Les compétences cognitives et techniques acquises par le doctorant au cours de ce projet de thèse seront relatives

  • à la conduite d’un projet scientifique et la valorisation des résultats à un niveau international,
  • aux mécanismes du devenir des pesticides dans les eaux et les sols après application à l’échelle du bassin versant,
  • aux méthodes de modélisation mécaniste des transferts hydrologiques de solutés
  • aux méthodes numériques approfondies relatives à l’analyse de sensibilité, la calibration de modèles et la méta-modélisation

Conditions d’emploi et d’encadrement

Le ou la doctorante, basé(e) géographiquement à Montpellier, aura pour encadrants directs Jean-Stéphane Bailly (EC AgroparisTech, HDR), Cécile Dagès (CR INRAE) et Marc Voltz (DR INRAE) et sera accueilli.e à l’UMR LISAH dans l’équipe « Devenir des contaminants dans les sols et les eaux ».

Il ou elle devra s’inscrire à l’école doctorale GAIA (Biodiversité, Agriculture, Alimentation, Environnement, Terre, Eau) sur le site universitaire de Montpellier.

Le démarrage de la thèse est prévu entre octobre et décembre 2020 selon la disponibilité du ou de la candidat(e) pour une durée de 3 ans.

Le financement de la thèse est assuré pour moitié par le département AgroEnv d’INRAE et pour l’autre moitié par la région Occitanie.

Le montant prévu du salaire de doctorat est de 1770 € brut par mois.

Le(la) doctorant(e) sera encouragé(e) à s’inscrire dans un parcours labellisé EIR-A (Ecole internationale de Recherche- Agreenium) afin de bénéficier d’une ouverture internationale.

Profil attendu du ou de la candidat(e)

Master 2 ou ingénieur spécialisé et/ou sciences de l’environnement et/ou agronomie avec une formation de préférence dans une des thématiques suivantes : hydrologie, hydrodynamique des sols, géochimie des pesticides.
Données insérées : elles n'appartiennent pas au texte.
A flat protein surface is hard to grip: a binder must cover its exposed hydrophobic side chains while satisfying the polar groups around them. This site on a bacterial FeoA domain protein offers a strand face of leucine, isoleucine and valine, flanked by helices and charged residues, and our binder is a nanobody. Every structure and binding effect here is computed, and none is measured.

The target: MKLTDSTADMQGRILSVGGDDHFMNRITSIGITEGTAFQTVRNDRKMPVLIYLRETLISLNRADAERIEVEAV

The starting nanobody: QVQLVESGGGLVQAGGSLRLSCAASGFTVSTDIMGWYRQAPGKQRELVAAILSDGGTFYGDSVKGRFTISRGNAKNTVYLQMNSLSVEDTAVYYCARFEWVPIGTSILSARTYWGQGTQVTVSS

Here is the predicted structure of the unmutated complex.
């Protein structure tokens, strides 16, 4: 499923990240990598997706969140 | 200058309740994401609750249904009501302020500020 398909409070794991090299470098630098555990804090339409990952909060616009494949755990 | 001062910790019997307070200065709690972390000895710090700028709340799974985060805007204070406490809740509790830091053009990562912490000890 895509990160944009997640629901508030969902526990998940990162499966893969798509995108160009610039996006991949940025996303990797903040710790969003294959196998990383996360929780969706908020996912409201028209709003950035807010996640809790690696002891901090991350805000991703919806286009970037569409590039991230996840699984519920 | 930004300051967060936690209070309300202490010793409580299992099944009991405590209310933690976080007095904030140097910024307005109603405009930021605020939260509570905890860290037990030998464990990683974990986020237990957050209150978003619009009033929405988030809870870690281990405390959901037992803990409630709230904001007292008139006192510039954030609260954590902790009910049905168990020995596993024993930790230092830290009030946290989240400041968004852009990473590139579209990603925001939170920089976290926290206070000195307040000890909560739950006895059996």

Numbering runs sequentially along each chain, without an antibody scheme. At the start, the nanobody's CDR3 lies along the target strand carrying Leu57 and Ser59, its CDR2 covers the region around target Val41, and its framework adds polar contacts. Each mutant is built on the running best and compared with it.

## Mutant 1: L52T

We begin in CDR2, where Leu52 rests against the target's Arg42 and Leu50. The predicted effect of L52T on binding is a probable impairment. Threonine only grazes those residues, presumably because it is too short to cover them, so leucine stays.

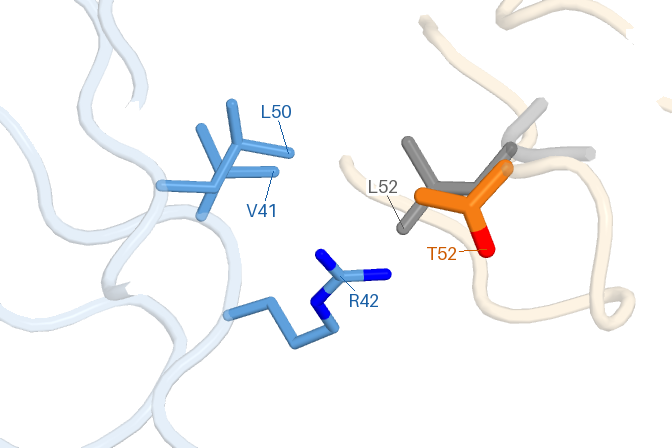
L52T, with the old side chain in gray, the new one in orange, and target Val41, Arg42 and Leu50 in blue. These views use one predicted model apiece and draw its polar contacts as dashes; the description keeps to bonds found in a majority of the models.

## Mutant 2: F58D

Nous recherchons un(e) doctorant(e) ayant des capacités en modélisation numérique des transferts hydrologiques de composés polluants ainsi qu’une aptitude à travailler en équipe et avec rigueur. Des compétences en statistiques (estimation paramétrique, modèles multivariés) et programmation de base sont souhaitées et des capacités de communication et de rédaction en anglais sont indispensables.

Contacts

Jean-Stéphane Bailly UMR LISAH place Viala 34060 Montpellier : jean-stephane.bailly@agroparistech.fr

Cécile Dagès, UMR LISAH place Viala 34060 Montpellier : cecile.dages @inrae.fr

Marc Voltz, UMR LISAH place Viala 34060 Montpellier : marc.voltz@inrae.fr

Candidature

Merci d’envoyer à cecile.dages@inrae.fr un CV détaillé, une lettre de motivation, un relevé de notes des 2 dernières années du diplôme préparé (Master ou Ingénieur), une copie du rapport de master (si disponible) dès que possible. Les candidatures sont attendues de préférence avant fin juin et seront évaluées au fur et à mesure de leur réception.

Une audition pourra être programmée pour les candidats retenus suite à la phase d’examen des dossiers.